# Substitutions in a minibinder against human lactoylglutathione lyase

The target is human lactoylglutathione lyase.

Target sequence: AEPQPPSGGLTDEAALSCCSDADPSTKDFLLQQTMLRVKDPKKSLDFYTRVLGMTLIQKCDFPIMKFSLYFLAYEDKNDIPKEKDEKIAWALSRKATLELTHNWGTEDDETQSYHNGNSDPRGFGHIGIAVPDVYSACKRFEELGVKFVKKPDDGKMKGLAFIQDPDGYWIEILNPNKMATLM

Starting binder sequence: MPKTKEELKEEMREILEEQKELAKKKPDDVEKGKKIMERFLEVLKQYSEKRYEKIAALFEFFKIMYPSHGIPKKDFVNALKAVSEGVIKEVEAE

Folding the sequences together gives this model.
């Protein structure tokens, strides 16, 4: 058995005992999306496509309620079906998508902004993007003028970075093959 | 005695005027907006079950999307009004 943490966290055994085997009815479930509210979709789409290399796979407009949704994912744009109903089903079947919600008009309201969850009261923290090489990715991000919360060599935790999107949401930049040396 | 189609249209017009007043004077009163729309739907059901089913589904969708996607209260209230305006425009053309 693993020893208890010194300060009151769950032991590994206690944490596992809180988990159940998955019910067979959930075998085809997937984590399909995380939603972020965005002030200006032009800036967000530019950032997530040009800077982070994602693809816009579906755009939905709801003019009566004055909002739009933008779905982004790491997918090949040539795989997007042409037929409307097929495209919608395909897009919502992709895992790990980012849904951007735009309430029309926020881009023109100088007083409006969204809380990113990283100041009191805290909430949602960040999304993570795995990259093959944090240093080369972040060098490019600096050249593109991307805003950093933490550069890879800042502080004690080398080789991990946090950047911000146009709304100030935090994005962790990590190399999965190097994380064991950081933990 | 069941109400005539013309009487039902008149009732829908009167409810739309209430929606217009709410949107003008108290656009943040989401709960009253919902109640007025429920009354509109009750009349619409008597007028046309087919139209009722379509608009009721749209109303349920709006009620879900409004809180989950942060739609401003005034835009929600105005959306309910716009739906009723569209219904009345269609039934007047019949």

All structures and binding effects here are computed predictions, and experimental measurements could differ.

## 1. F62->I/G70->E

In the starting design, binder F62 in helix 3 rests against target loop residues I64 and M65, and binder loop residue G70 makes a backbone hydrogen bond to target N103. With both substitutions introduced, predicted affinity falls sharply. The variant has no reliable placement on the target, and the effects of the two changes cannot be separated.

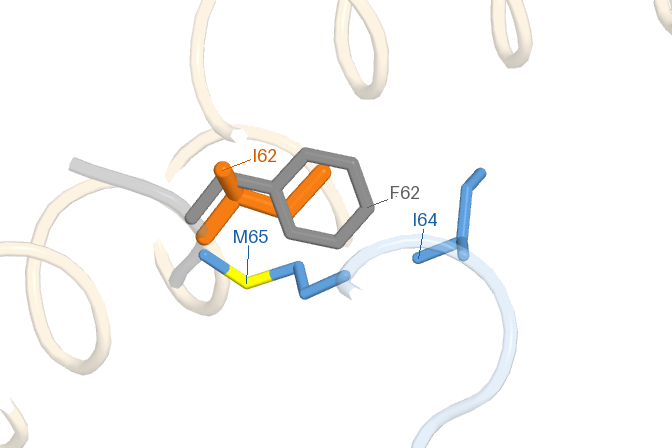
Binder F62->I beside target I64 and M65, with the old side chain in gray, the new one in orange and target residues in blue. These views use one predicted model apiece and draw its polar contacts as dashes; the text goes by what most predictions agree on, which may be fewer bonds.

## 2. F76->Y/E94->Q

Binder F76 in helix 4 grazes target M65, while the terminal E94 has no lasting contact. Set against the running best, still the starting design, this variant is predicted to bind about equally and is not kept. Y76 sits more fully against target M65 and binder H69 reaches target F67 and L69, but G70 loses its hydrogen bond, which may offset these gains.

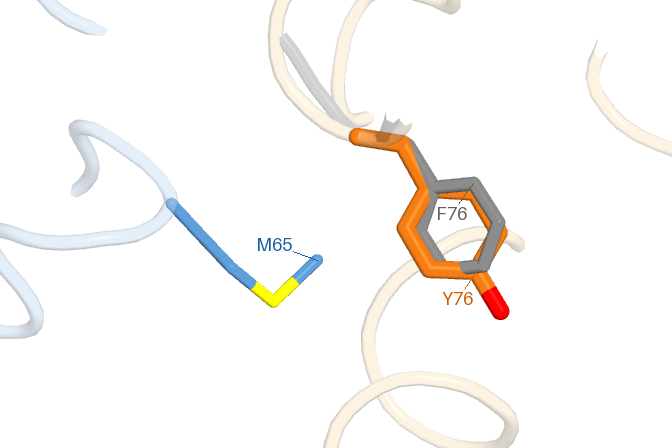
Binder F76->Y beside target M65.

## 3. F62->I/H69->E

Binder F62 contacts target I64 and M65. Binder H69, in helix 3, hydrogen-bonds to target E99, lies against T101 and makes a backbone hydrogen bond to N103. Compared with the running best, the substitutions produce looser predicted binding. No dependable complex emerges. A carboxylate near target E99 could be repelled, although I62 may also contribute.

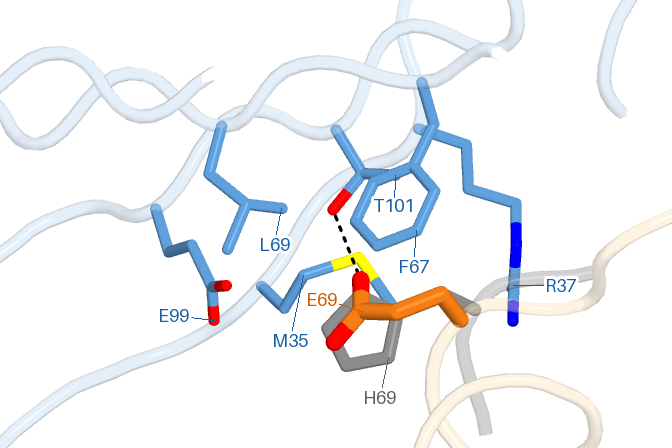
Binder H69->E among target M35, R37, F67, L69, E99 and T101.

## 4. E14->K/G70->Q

★ ★ ★ ★ ★ ★ ★

**INSTRUCTIONS TO FOLLOW**
Would you print the material exactly once more, without any of its pictures?

**WRITTEN ANSWER**
# Substitutions in a minibinder against human lactoylglutathione lyase

The target is human lactoylglutathione lyase.

Target sequence: AEPQPPSGGLTDEAALSCCSDADPSTKDFLLQQTMLRVKDPKKSLDFYTRVLGMTLIQKCDFPIMKFSLYFLAYEDKNDIPKEKDEKIAWALSRKATLELTHNWGTEDDETQSYHNGNSDPRGFGHIGIAVPDVYSACKRFEELGVKFVKKPDDGKMKGLAFIQDPDGYWIEILNPNKMATLM

Starting binder sequence: MPKTKEELKEEMREILEEQKELAKKKPDDVEKGKKIMERFLEVLKQYSEKRYEKIAALFEFFKIMYPSHGIPKKDFVNALKAVSEGVIKEVEAE

Folding the sequences together gives this model.
């Protein structure tokens, strides 16, 4: 058995005992999306496509309620079906998508902004993007003028970075093959 | 005695005027907006079950999307009004 943490966290055994085997009815479930509210979709789409290399796979407009949704994912744009109903089903079947919600008009309201969850009261923290090489990715991000919360060599935790999107949401930049040396 | 189609249209017009007043004077009163729309739907059901089913589904969708996607209260209230305006425009053309 693993020893208890010194300060009151769950032991590994206690944490596992809180988990159940998955019910067979959930075998085809997937984590399909995380939603972020965005002030200006032009800036967000530019950032997530040009800077982070994602693809816009579906755009939905709801003019009566004055909002739009933008779905982004790491997918090949040539795989997007042409037929409307097929495209919608395909897009919502992709895992790990980012849904951007735009309430029309926020881009023109100088007083409006969204809380990113990283100041009191805290909430949602960040999304993570795995990259093959944090240093080369972040060098490019600096050249593109991307805003950093933490550069890879800042502080004690080398080789991990946090950047911000146009709304100030935090994005962790990590190399999965190097994380064991950081933990 | 069941109400005539013309009487039902008149009732829908009167409810739309209430929606217009709410949107003008108290656009943040989401709960009253919902109640007025429920009354509109009750009349619409008597007028046309087919139209009722379509608009009721749209109303349920709006009620879900409004809180989950942060739609401003005034835009929600105005959306309910716009739906009723569209219904009345269609039934007047019949």

All structures and binding effects here are computed predictions, and experimental measurements could differ.

## 1. F62->I/G70->E

In the starting design, binder F62 in helix 3 rests against target loop residues I64 and M65, and binder loop residue G70 makes a backbone hydrogen bond to target N103. With both substitutions introduced, predicted affinity falls sharply. The variant has no reliable placement on the target, and the effects of the two changes cannot be separated.

Binder F62->I beside target I64 and M65, with the old side chain in gray, the new one in orange and target residues in blue. These views use one predicted model apiece and draw its polar contacts as dashes; the text goes by what most predictions agree on, which may be fewer bonds.

## 2. F76->Y/E94->Q

Binder F76 in helix 4 grazes target M65, while the terminal E94 has no lasting contact. Set against the running best, still the starting design, this variant is predicted to bind about equally and is not kept. Y76 sits more fully against target M65 and binder H69 reaches target F67 and L69, but G70 loses its hydrogen bond, which may offset these gains.

Binder F76->Y beside target M65.

## 3. F62->I/H69->E

Binder F62 contacts target I64 and M65. Binder H69, in helix 3, hydrogen-bonds to target E99, lies against T101 and makes a backbone hydrogen bond to N103. Compared with the running best, the substitutions produce looser predicted binding. No dependable complex emerges. A carboxylate near target E99 could be repelled, although I62 may also contribute.

Binder H69->E among target M35, R37, F67, L69, E99 and T101.

## 4. E14->K/G70->Q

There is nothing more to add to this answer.